PROBLEM REQUIREMENTS :: Output must match the records, character for character.

══ RECORDS PROVIDED ══

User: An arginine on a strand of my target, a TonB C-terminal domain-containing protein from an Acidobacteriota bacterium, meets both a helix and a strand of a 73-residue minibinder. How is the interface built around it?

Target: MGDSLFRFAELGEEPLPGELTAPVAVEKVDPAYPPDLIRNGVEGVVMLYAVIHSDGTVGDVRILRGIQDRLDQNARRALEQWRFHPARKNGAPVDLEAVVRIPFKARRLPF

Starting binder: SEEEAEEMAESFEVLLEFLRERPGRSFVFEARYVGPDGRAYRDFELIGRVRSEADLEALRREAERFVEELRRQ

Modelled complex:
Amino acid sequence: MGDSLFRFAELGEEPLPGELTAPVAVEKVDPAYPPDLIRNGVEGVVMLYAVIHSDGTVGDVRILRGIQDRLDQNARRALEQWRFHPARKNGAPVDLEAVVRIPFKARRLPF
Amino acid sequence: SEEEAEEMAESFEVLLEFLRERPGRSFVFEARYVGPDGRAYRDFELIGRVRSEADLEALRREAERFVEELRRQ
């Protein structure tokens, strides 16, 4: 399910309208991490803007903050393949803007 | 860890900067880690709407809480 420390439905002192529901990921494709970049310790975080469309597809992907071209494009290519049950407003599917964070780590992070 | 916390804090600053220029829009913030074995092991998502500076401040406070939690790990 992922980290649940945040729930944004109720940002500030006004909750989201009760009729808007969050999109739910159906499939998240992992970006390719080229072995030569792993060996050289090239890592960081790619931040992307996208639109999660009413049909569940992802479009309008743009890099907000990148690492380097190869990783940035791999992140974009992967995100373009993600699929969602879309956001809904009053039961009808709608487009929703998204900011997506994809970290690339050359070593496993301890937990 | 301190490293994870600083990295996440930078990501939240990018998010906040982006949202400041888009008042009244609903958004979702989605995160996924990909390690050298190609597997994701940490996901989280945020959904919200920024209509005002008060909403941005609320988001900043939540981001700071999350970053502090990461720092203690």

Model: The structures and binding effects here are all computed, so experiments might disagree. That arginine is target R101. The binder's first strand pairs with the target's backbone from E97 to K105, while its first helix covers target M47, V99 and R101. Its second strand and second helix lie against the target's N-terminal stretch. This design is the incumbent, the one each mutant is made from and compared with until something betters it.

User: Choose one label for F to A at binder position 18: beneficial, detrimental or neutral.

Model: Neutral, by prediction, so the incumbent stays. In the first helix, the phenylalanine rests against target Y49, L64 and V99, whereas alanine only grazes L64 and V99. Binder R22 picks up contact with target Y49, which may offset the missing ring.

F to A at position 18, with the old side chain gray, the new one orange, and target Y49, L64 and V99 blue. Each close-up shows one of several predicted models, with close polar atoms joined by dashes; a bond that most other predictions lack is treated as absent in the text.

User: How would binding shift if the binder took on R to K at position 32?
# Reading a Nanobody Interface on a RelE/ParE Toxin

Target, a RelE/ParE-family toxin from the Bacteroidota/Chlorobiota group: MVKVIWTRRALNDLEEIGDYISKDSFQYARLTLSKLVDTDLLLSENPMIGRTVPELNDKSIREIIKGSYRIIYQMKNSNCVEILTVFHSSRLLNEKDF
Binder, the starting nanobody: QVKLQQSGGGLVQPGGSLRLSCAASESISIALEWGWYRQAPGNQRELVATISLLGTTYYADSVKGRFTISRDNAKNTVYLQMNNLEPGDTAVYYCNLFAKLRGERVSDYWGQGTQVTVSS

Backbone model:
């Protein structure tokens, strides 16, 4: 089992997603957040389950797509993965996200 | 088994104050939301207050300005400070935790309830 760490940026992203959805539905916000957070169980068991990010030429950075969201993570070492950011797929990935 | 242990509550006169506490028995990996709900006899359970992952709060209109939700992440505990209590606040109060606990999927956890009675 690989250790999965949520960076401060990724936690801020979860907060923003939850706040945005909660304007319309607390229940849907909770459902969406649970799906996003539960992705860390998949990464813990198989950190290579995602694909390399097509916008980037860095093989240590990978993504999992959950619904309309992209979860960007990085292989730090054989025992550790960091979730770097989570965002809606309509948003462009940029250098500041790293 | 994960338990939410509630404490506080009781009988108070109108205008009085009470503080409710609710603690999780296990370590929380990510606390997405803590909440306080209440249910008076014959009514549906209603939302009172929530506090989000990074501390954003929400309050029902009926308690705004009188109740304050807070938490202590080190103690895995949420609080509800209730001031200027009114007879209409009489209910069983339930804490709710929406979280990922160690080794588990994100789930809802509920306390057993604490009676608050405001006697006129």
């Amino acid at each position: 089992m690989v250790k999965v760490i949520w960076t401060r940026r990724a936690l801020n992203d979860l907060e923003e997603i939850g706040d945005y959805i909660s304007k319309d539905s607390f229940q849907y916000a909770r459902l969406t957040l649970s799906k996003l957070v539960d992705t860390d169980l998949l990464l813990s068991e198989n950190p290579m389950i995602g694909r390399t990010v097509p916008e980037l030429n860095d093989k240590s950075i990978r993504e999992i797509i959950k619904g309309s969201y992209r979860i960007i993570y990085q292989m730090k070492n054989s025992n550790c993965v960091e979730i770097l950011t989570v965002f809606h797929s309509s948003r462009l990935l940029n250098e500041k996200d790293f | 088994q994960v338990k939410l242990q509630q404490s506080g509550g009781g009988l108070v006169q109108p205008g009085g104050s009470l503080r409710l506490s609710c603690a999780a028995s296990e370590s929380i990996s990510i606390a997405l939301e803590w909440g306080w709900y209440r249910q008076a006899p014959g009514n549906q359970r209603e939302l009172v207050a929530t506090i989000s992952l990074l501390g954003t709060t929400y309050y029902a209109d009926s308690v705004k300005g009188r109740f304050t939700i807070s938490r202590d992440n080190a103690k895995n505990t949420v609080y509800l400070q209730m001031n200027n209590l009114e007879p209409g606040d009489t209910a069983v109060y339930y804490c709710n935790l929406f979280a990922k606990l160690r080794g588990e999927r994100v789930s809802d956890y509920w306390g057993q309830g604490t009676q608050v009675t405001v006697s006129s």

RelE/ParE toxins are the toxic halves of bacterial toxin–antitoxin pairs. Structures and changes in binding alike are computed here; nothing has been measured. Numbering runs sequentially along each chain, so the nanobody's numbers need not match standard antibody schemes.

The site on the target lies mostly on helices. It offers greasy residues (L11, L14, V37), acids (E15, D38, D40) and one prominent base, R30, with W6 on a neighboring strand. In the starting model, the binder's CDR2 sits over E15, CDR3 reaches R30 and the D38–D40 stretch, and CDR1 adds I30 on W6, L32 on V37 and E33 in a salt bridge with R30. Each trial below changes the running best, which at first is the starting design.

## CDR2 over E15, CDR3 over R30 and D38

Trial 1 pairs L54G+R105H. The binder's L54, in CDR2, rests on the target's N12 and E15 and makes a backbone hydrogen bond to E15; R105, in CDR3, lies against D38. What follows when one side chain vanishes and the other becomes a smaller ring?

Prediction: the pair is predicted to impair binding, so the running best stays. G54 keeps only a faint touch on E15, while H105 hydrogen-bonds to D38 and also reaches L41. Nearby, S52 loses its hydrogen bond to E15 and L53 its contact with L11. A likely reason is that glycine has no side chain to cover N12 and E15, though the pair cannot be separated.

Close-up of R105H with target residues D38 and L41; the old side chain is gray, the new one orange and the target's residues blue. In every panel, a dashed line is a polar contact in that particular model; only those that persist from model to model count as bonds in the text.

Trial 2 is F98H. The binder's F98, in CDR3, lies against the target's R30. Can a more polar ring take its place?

═══

ANSWER TO THE PROBLEM ::
User: An arginine on a strand of my target, a TonB C-terminal domain-containing protein from an Acidobacteriota bacterium, meets both a helix and a strand of a 73-residue minibinder. How is the interface built around it?

Target: MGDSLFRFAELGEEPLPGELTAPVAVEKVDPAYPPDLIRNGVEGVVMLYAVIHSDGTVGDVRILRGIQDRLDQNARRALEQWRFHPARKNGAPVDLEAVVRIPFKARRLPF

Starting binder: SEEEAEEMAESFEVLLEFLRERPGRSFVFEARYVGPDGRAYRDFELIGRVRSEADLEALRREAERFVEELRRQ

Modelled complex:
Amino acid sequence: MGDSLFRFAELGEEPLPGELTAPVAVEKVDPAYPPDLIRNGVEGVVMLYAVIHSDGTVGDVRILRGIQDRLDQNARRALEQWRFHPARKNGAPVDLEAVVRIPFKARRLPF
Amino acid sequence: SEEEAEEMAESFEVLLEFLRERPGRSFVFEARYVGPDGRAYRDFELIGRVRSEADLEALRREAERFVEELRRQ
């Protein structure tokens, strides 16, 4: 399910309208991490803007903050393949803007 | 860890900067880690709407809480 420390439905002192529901990921494709970049310790975080469309597809992907071209494009290519049950407003599917964070780590992070 | 916390804090600053220029829009913030074995092991998502500076401040406070939690790990 992922980290649940945040729930944004109720940002500030006004909750989201009760009729808007969050999109739910159906499939998240992992970006390719080229072995030569792993060996050289090239890592960081790619931040992307996208639109999660009413049909569940992802479009309008743009890099907000990148690492380097190869990783940035791999992140974009992967995100373009993600699929969602879309956001809904009053039961009808709608487009929703998204900011997506994809970290690339050359070593496993301890937990 | 301190490293994870600083990295996440930078990501939240990018998010906040982006949202400041888009008042009244609903958004979702989605995160996924990909390690050298190609597997994701940490996901989280945020959904919200920024209509005002008060909403941005609320988001900043939540981001700071999350970053502090990461720092203690």

Model: The structures and binding effects here are all computed, so experiments might disagree. That arginine is target R101. The binder's first strand pairs with the target's backbone from E97 to K105, while its first helix covers target M47, V99 and R101. Its second strand and second helix lie against the target's N-terminal stretch. This design is the incumbent, the one each mutant is made from and compared with until something betters it.

User: Choose one label for F to A at binder position 18: beneficial, detrimental or neutral.

Model: Neutral, by prediction, so the incumbent stays. In the first helix, the phenylalanine rests against target Y49, L64 and V99, whereas alanine only grazes L64 and V99. Binder R22 picks up contact with target Y49, which may offset the missing ring.

F to A at position 18, with the old side chain gray, the new one orange, and target Y49, L64 and V99 blue. Each close-up shows one of several predicted models, with close polar atoms joined by dashes; a bond that most other predictions lack is treated as absent in the text.

User: How would binding shift if the binder took on R to K at position 32?
# Reading a Nanobody Interface on a RelE/ParE Toxin

Target, a RelE/ParE-family toxin from the Bacteroidota/Chlorobiota group: MVKVIWTRRALNDLEEIGDYISKDSFQYARLTLSKLVDTDLLLSENPMIGRTVPELNDKSIREIIKGSYRIIYQMKNSNCVEILTVFHSSRLLNEKDF
Binder, the starting nanobody: QVKLQQSGGGLVQPGGSLRLSCAASESISIALEWGWYRQAPGNQRELVATISLLGTTYYADSVKGRFTISRDNAKNTVYLQMNNLEPGDTAVYYCNLFAKLRGERVSDYWGQGTQVTVSS

Backbone model:
């Protein structure tokens, strides 16, 4: 089992997603957040389950797509993965996200 | 088994104050939301207050300005400070935790309830 760490940026992203959805539905916000957070169980068991990010030429950075969201993570070492950011797929990935 | 242990509550006169506490028995990996709900006899359970992952709060209109939700992440505990209590606040109060606990999927956890009675 690989250790999965949520960076401060990724936690801020979860907060923003939850706040945005909660304007319309607390229940849907909770459902969406649970799906996003539960992705860390998949990464813990198989950190290579995602694909390399097509916008980037860095093989240590990978993504999992959950619904309309992209979860960007990085292989730090054989025992550790960091979730770097989570965002809606309509948003462009940029250098500041790293 | 994960338990939410509630404490506080009781009988108070109108205008009085009470503080409710609710603690999780296990370590929380990510606390997405803590909440306080209440249910008076014959009514549906209603939302009172929530506090989000990074501390954003929400309050029902009926308690705004009188109740304050807070938490202590080190103690895995949420609080509800209730001031200027009114007879209409009489209910069983339930804490709710929406979280990922160690080794588990994100789930809802509920306390057993604490009676608050405001006697006129």
């Amino acid at each position: 089992m690989v250790k999965v760490i949520w960076t401060r940026r990724a936690l801020n992203d979860l907060e923003e997603i939850g706040d945005y959805i909660s304007k319309d539905s607390f229940q849907y916000a909770r459902l969406t957040l649970s799906k996003l957070v539960d992705t860390d169980l998949l990464l813990s068991e198989n950190p290579m389950i995602g694909r390399t990010v097509p916008e980037l030429n860095d093989k240590s950075i990978r993504e999992i797509i959950k619904g309309s969201y992209r979860i960007i993570y990085q292989m730090k070492n054989s025992n550790c993965v960091e979730i770097l950011t989570v965002f809606h797929s309509s948003r462009l990935l940029n250098e500041k996200d790293f | 088994q994960v338990k939410l242990q509630q404490s506080g509550g009781g009988l108070v006169q109108p205008g009085g104050s009470l503080r409710l506490s609710c603690a999780a028995s296990e370590s929380i990996s990510i606390a997405l939301e803590w909440g306080w709900y209440r249910q008076a006899p014959g009514n549906q359970r209603e939302l009172v207050a929530t506090i989000s992952l990074l501390g954003t709060t929400y309050y029902a209109d009926s308690v705004k300005g009188r109740f304050t939700i807070s938490r202590d992440n080190a103690k895995n505990t949420v609080y509800l400070q209730m001031n200027n209590l009114e007879p209409g606040d009489t209910a069983v109060y339930y804490c709710n935790l929406f979280a990922k606990l160690r080794g588990e999927r994100v789930s809802d956890y509920w306390g057993q309830g604490t009676q608050v009675t405001v006697s006129s």

RelE/ParE toxins are the toxic halves of bacterial toxin–antitoxin pairs. Structures and changes in binding alike are computed here; nothing has been measured. Numbering runs sequentially along each chain, so the nanobody's numbers need not match standard antibody schemes.

The site on the target lies mostly on helices. It offers greasy residues (L11, L14, V37), acids (E15, D38, D40) and one prominent base, R30, with W6 on a neighboring strand. In the starting model, the binder's CDR2 sits over E15, CDR3 reaches R30 and the D38–D40 stretch, and CDR1 adds I30 on W6, L32 on V37 and E33 in a salt bridge with R30. Each trial below changes the running best, which at first is the starting design.

## CDR2 over E15, CDR3 over R30 and D38

Trial 1 pairs L54G+R105H. The binder's L54, in CDR2, rests on the target's N12 and E15 and makes a backbone hydrogen bond to E15; R105, in CDR3, lies against D38. What follows when one side chain vanishes and the other becomes a smaller ring?

Prediction: the pair is predicted to impair binding, so the running best stays. G54 keeps only a faint touch on E15, while H105 hydrogen-bonds to D38 and also reaches L41. Nearby, S52 loses its hydrogen bond to E15 and L53 its contact with L11. A likely reason is that glycine has no side chain to cover N12 and E15, though the pair cannot be separated.

Close-up of R105H with target residues D38 and L41; the old side chain is gray, the new one orange and the target's residues blue. In every panel, a dashed line is a polar contact in that particular model; only those that persist from model to model count as bonds in the text.

Trial 2 is F98H. The binder's F98, in CDR3, lies against the target's R30. Can a more polar ring take its place?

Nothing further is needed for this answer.